» WHAT YOU WILL DO: Go to the line below that has "Trial 10, P110A, is", print it and each line after it exactly, and stop after the line that has "P110A near target Met1 and Ile2."; leave out pictures.

[Dataset entries]
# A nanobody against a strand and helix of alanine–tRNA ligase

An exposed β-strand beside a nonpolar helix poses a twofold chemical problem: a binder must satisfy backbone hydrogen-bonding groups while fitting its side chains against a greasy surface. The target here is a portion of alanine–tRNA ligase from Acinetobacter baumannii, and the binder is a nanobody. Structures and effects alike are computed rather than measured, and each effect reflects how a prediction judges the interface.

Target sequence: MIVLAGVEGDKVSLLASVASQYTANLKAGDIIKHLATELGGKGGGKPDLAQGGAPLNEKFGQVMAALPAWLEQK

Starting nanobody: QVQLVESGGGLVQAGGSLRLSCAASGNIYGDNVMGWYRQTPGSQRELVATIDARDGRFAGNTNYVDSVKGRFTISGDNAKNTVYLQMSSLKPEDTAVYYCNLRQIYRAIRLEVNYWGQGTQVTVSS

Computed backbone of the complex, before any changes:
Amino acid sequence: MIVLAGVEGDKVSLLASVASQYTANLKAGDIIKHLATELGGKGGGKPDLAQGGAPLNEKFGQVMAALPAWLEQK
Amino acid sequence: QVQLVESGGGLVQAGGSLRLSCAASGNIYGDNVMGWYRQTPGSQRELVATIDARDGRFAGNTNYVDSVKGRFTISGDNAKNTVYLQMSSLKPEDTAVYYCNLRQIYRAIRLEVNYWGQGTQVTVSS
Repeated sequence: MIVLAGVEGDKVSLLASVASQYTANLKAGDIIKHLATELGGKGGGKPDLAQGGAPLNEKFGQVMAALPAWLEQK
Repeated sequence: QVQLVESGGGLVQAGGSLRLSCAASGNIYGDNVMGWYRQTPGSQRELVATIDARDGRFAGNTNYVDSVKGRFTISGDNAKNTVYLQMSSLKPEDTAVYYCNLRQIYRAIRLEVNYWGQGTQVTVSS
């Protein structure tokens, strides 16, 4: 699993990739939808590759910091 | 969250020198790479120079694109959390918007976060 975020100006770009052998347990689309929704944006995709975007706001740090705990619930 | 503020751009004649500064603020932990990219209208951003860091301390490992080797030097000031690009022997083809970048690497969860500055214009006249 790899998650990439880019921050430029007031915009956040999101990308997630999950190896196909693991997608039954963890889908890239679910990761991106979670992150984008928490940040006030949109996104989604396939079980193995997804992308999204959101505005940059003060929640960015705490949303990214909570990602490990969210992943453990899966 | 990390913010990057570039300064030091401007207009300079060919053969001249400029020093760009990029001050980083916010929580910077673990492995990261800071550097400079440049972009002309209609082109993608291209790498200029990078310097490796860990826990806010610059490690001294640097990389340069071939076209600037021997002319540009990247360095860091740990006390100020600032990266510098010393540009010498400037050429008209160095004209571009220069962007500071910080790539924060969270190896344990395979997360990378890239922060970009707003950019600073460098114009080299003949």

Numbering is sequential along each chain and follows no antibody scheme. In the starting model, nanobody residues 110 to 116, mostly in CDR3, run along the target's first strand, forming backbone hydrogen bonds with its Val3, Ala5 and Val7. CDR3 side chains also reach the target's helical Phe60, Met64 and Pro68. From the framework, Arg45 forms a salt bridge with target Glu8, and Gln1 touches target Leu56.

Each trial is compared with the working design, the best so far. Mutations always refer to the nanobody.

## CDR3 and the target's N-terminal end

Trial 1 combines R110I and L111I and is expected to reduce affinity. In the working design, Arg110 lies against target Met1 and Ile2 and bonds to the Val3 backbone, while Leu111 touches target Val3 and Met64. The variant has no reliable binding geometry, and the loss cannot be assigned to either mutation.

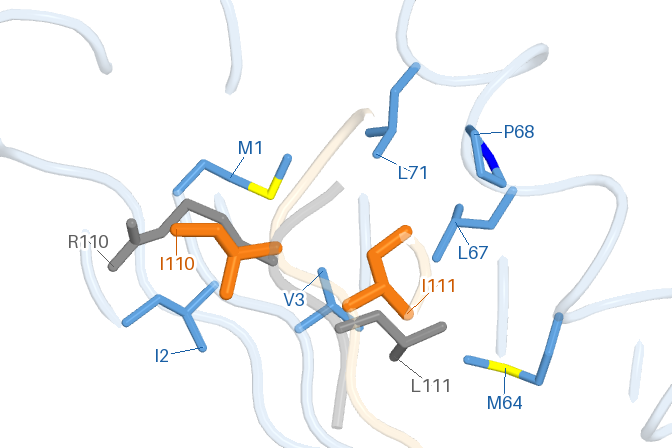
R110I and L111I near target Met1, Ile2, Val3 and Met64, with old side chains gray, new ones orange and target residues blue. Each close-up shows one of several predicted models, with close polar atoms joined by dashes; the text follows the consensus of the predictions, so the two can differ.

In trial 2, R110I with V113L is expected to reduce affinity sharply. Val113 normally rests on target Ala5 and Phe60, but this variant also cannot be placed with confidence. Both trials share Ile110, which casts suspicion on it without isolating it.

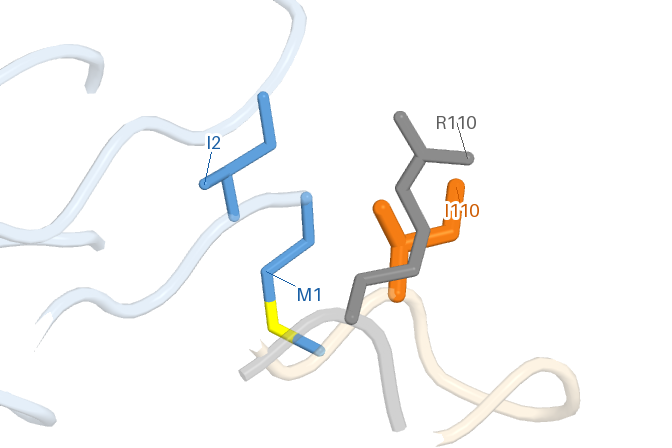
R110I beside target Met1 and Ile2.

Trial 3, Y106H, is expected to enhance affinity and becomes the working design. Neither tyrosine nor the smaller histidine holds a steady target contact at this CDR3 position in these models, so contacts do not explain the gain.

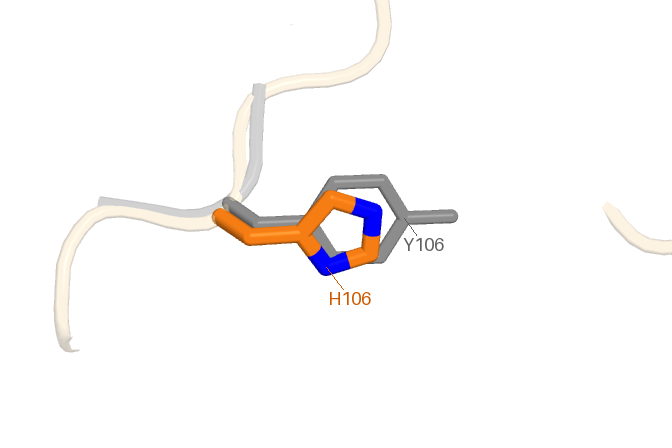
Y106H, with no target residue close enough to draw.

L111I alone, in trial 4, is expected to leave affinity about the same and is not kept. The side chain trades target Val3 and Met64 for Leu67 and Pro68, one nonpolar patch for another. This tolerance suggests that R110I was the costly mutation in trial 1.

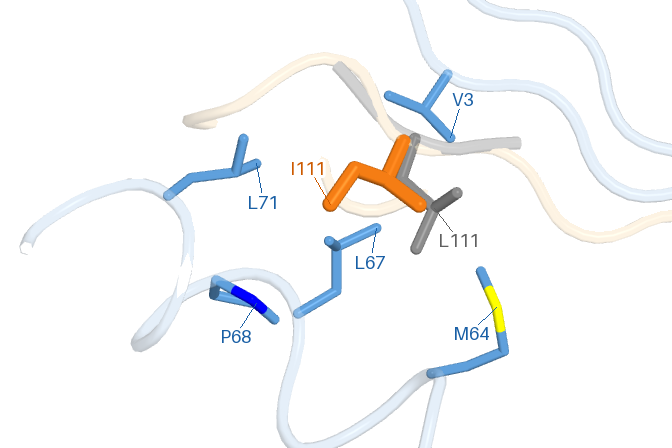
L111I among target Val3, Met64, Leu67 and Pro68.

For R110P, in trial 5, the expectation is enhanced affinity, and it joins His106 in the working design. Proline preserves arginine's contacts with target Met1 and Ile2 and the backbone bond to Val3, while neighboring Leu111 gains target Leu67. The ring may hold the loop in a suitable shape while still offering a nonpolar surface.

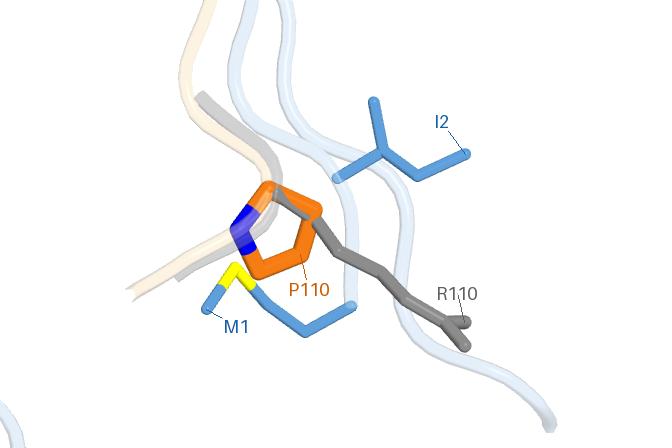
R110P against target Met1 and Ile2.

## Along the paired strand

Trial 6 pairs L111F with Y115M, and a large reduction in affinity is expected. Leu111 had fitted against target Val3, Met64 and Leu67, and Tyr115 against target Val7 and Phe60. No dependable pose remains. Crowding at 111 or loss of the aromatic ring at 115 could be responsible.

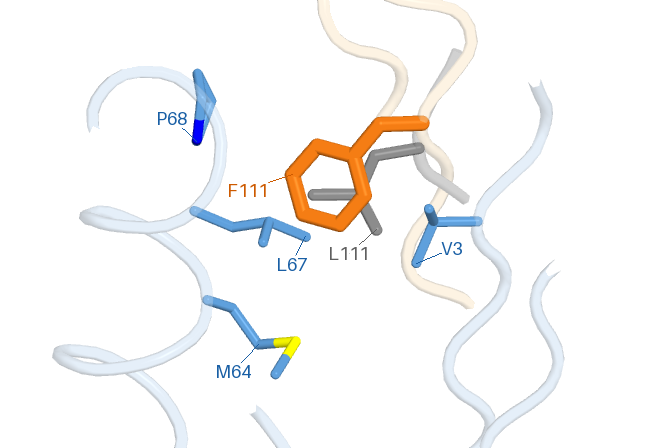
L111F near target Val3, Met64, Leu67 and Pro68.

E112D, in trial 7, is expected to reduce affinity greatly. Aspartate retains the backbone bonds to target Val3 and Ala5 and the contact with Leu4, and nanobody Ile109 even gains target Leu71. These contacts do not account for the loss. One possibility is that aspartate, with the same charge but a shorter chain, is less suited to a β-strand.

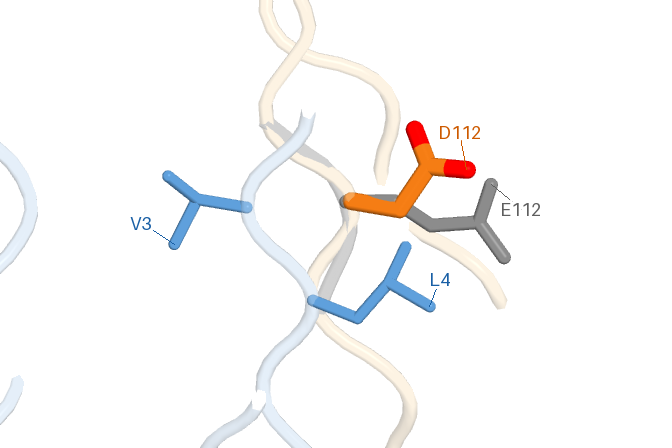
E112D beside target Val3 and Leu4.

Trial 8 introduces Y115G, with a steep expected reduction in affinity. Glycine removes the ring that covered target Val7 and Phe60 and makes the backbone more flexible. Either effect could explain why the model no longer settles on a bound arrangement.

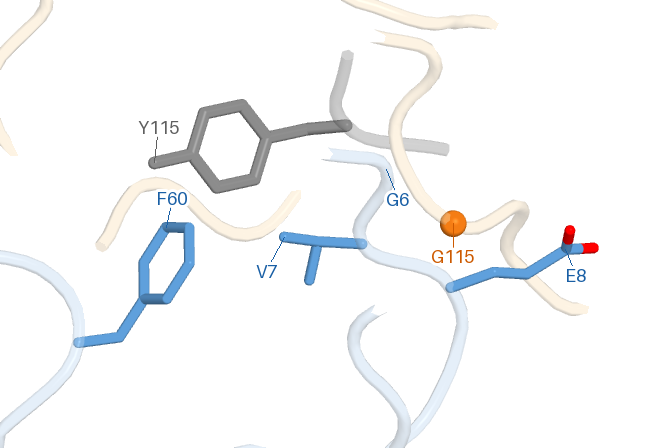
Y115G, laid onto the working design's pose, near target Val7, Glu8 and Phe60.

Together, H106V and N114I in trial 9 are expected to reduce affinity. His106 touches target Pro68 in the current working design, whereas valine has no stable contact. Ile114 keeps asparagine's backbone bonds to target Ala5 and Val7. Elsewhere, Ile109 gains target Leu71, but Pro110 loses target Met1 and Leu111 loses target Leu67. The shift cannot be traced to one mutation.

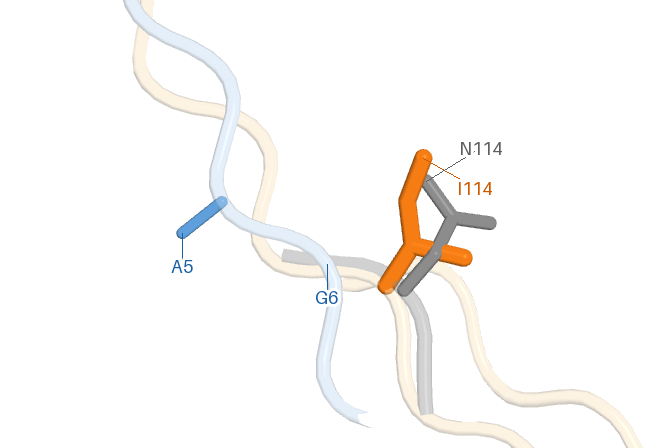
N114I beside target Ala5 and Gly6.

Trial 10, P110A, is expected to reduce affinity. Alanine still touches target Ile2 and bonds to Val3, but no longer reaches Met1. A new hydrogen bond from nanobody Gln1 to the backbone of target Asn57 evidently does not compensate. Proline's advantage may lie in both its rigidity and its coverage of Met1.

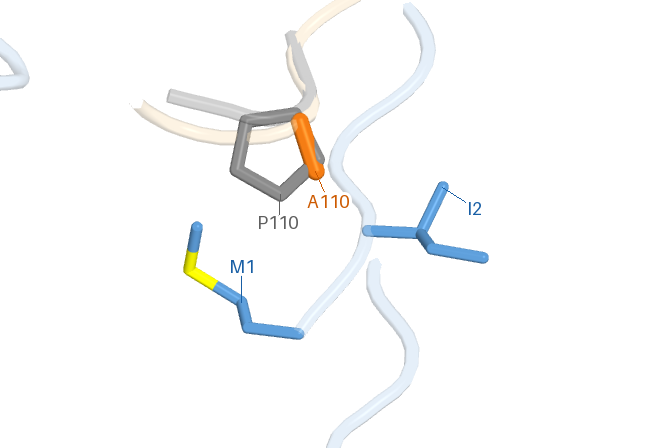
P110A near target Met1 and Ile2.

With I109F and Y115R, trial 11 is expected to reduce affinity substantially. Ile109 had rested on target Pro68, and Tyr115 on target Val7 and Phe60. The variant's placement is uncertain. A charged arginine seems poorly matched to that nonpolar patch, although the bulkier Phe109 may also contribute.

» RESPONSE FOR THIS EXERCISE:
Trial 10, P110A, is expected to reduce affinity. Alanine still touches target Ile2 and bonds to Val3, but no longer reaches Met1. A new hydrogen bond from nanobody Gln1 to the backbone of target Asn57 evidently does not compensate. Proline's advantage may lie in both its rigidity and its coverage of Met1.

P110A near target Met1 and Ile2.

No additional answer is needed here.